[Record extracts]
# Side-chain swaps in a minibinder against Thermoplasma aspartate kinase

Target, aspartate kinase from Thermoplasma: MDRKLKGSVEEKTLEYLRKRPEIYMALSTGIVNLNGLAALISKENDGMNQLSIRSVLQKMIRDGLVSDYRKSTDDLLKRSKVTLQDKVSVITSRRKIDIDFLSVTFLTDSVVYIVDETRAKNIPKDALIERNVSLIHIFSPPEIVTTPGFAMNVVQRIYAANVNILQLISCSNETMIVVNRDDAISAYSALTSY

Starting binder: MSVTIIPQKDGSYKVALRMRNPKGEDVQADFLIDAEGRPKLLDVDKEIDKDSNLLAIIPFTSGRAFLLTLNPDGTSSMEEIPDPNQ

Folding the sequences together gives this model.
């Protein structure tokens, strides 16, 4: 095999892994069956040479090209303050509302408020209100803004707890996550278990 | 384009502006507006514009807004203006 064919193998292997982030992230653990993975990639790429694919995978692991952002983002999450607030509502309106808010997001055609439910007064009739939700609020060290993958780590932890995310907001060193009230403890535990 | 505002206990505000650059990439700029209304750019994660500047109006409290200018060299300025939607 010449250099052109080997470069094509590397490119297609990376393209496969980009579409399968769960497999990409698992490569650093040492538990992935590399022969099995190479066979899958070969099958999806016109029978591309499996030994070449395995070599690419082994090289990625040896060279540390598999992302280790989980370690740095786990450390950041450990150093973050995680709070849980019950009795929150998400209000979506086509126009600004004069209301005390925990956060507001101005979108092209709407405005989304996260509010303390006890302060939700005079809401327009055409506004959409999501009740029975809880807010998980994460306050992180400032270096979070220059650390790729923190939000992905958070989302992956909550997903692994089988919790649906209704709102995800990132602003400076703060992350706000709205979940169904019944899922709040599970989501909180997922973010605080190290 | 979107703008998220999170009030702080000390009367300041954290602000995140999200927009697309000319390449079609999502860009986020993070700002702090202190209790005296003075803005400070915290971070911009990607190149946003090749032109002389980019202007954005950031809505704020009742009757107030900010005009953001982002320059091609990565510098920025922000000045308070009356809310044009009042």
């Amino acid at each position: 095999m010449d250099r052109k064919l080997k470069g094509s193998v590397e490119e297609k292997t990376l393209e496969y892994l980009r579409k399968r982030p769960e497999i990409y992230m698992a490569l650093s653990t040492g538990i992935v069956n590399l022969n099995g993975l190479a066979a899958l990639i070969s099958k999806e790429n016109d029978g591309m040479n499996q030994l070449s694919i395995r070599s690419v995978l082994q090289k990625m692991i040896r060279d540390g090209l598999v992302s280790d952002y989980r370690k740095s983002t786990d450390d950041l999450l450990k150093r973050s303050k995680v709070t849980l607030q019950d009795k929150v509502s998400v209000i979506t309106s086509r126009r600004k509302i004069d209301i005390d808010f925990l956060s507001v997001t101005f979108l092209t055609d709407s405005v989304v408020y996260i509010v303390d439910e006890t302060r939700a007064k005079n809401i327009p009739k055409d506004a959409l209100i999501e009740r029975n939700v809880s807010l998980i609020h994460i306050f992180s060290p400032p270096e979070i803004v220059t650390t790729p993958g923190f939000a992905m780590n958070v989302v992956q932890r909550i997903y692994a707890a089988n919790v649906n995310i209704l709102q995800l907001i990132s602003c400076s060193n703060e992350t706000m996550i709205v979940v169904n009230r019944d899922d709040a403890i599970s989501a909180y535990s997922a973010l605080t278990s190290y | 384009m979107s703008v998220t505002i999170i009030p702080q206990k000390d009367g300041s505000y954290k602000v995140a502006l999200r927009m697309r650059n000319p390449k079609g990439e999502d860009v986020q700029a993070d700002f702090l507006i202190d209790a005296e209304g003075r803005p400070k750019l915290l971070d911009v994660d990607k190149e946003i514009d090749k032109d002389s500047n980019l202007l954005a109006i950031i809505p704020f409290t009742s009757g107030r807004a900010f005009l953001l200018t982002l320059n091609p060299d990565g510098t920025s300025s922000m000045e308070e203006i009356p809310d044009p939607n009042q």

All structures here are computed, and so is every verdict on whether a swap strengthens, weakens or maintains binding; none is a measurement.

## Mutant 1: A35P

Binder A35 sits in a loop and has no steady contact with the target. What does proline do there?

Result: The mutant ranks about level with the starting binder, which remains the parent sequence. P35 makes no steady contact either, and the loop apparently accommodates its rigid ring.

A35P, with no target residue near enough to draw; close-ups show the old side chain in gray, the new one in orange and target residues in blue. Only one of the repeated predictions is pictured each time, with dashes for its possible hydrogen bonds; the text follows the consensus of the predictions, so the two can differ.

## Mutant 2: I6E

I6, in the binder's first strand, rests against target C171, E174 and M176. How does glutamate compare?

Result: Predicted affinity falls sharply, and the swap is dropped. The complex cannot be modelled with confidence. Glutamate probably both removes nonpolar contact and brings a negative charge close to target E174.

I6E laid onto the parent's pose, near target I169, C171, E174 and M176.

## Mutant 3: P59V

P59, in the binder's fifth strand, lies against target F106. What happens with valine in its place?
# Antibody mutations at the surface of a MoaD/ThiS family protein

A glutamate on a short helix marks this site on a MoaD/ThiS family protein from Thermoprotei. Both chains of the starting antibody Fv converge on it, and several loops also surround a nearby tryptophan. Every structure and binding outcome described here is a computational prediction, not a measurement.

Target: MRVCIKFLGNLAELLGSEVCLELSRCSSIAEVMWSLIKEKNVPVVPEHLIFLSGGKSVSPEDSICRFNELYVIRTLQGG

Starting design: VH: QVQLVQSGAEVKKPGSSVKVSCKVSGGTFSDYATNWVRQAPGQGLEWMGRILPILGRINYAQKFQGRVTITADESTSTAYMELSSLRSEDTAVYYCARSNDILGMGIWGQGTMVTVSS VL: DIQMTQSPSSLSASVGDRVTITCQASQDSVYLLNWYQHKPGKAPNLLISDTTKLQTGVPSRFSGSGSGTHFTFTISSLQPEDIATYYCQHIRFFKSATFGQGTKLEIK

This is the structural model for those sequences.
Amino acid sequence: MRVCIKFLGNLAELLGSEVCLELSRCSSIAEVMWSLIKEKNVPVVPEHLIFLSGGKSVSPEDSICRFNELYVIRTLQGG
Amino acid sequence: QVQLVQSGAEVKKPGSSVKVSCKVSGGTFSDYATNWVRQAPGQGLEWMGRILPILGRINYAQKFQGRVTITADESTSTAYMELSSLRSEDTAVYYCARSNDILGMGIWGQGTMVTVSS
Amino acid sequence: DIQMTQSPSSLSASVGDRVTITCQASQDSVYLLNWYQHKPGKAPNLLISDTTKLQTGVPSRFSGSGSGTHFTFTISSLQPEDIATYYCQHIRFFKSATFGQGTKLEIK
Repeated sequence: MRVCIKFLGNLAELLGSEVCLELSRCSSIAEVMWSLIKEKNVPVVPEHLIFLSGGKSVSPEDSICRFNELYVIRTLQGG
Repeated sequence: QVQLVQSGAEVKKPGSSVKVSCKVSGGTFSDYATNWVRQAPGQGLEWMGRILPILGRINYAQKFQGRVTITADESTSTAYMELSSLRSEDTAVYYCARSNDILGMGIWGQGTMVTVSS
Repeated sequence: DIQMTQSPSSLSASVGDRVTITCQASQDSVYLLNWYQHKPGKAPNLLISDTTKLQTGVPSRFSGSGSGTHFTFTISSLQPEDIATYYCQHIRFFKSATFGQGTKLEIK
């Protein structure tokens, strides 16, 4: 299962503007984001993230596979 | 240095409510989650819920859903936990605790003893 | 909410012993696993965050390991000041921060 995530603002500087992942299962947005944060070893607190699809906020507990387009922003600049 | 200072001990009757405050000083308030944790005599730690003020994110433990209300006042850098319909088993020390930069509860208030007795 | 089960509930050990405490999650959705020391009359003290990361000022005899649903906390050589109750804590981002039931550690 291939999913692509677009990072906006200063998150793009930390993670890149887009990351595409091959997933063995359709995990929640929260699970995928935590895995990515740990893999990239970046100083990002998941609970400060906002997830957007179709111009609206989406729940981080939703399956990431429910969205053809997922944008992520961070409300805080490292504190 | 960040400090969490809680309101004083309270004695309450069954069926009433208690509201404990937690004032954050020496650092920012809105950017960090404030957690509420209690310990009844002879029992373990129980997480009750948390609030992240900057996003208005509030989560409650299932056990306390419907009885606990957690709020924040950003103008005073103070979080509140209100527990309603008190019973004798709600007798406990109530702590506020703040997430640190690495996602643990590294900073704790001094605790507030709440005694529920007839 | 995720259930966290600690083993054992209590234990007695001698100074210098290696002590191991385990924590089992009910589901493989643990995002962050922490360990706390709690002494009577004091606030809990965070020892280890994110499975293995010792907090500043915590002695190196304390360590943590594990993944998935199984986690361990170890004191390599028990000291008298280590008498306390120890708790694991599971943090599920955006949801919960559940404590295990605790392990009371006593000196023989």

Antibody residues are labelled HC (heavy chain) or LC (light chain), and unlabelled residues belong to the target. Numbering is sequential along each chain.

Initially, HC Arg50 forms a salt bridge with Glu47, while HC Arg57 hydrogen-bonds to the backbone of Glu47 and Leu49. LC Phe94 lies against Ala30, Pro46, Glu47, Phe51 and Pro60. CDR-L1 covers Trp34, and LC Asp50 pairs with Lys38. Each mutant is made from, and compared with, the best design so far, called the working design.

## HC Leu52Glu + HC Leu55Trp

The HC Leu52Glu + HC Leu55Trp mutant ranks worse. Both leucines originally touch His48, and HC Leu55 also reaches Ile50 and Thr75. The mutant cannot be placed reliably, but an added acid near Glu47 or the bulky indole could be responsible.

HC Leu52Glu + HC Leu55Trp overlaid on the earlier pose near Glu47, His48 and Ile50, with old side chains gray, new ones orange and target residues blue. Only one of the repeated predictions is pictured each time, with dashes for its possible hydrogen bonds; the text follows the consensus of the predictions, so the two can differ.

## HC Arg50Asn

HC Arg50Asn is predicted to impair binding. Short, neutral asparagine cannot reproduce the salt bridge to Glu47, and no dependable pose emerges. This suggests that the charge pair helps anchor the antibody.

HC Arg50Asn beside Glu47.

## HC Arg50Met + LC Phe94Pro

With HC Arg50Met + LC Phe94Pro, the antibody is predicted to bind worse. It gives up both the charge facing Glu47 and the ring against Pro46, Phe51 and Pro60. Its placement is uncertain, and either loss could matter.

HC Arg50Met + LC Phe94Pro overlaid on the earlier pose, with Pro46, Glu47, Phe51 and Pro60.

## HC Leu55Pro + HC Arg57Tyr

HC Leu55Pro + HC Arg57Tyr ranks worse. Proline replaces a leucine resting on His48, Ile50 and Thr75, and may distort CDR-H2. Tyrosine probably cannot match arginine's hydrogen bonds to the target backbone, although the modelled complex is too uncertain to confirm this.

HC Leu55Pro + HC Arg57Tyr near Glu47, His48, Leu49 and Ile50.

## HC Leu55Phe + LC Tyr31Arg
[/Record extracts]
*Your objective:* Look through the entries and return every line where "MRVCIKFLGNLAELLGSEVCLELSRCSSIAEVMWSLIKEKNVPVVPEHLIFLSGGKSVSPEDSICRFNELYVIRTLQGG" appears.

*Exercise solution:*
Target: MRVCIKFLGNLAELLGSEVCLELSRCSSIAEVMWSLIKEKNVPVVPEHLIFLSGGKSVSPEDSICRFNELYVIRTLQGG
Amino acid sequence: MRVCIKFLGNLAELLGSEVCLELSRCSSIAEVMWSLIKEKNVPVVPEHLIFLSGGKSVSPEDSICRFNELYVIRTLQGG
Repeated sequence: MRVCIKFLGNLAELLGSEVCLELSRCSSIAEVMWSLIKEKNVPVVPEHLIFLSGGKSVSPEDSICRFNELYVIRTLQGG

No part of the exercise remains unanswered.